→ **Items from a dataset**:

-- -- --

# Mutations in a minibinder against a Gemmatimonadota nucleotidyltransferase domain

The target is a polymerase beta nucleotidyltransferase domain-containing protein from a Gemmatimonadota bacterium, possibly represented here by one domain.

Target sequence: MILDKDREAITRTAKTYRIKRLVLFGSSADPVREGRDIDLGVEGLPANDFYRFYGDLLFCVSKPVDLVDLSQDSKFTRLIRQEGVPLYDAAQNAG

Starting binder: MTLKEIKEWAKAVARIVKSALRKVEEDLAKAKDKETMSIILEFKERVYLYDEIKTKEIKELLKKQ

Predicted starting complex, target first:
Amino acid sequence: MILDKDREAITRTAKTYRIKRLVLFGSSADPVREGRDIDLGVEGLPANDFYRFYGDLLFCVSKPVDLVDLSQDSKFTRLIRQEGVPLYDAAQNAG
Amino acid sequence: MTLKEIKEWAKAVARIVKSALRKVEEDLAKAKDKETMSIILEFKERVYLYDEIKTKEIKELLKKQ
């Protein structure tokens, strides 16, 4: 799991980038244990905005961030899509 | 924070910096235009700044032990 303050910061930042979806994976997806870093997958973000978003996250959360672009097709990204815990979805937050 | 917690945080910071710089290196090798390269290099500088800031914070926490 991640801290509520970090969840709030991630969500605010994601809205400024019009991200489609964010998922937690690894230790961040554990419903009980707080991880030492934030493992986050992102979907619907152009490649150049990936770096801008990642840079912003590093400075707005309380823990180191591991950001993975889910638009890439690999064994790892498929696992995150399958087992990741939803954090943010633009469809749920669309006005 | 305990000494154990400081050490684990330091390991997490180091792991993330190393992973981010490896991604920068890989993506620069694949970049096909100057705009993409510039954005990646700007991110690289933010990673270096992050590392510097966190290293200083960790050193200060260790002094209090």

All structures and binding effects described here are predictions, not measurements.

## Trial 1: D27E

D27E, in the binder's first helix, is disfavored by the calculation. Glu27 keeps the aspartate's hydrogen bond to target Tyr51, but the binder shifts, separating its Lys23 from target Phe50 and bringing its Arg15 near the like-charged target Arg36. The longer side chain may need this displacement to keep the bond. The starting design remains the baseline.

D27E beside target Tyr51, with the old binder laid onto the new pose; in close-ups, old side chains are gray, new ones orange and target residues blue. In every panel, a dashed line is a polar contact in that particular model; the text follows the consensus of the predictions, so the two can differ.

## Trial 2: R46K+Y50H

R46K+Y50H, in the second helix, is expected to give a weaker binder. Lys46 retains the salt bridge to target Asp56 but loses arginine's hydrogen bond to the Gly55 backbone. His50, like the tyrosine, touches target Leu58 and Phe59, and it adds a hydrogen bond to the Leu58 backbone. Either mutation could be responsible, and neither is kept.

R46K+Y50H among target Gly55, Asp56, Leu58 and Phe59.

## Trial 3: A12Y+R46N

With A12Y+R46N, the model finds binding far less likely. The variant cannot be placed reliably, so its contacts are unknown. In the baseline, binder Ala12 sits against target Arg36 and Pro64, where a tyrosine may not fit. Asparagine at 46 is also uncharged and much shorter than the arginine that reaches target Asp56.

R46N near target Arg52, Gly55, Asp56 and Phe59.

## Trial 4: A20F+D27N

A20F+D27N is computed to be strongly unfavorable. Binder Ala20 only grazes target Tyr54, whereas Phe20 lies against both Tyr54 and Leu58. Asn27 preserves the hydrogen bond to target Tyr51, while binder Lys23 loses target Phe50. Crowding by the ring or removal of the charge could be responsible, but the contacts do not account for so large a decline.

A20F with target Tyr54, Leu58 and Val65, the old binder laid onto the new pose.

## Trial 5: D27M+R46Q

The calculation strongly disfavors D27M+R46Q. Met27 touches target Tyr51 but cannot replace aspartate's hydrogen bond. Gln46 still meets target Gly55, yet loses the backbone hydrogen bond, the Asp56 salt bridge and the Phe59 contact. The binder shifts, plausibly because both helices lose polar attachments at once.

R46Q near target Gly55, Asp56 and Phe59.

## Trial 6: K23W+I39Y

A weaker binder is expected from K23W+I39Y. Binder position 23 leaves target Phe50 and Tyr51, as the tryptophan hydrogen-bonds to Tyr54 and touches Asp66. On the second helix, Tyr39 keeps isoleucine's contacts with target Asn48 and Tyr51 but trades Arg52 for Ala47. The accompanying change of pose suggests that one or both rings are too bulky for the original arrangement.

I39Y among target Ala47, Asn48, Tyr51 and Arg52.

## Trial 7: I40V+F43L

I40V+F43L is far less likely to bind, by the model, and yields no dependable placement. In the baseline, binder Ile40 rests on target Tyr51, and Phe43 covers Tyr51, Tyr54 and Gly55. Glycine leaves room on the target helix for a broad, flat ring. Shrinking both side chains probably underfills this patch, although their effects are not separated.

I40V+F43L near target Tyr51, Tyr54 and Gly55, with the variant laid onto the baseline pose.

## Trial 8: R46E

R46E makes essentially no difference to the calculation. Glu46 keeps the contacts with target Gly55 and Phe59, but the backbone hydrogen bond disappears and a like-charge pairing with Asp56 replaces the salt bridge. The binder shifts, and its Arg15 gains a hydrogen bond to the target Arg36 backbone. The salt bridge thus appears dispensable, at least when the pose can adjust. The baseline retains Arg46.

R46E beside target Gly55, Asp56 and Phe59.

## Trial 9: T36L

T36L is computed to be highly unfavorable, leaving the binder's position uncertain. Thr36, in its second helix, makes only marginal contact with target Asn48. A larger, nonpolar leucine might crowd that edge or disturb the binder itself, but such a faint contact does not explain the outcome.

-- -- --

→ **GOAL OF THE EXERCISE**:
Go through the data and count every line where the word "MTLKEIKEWAKAVARIVKSALRKVEEDLAKAKDKETMSIILEFKERVYLYDEIKTKEIKELLKKQ" appears. Give only that count.

→ **RESPONSE AREA**:
2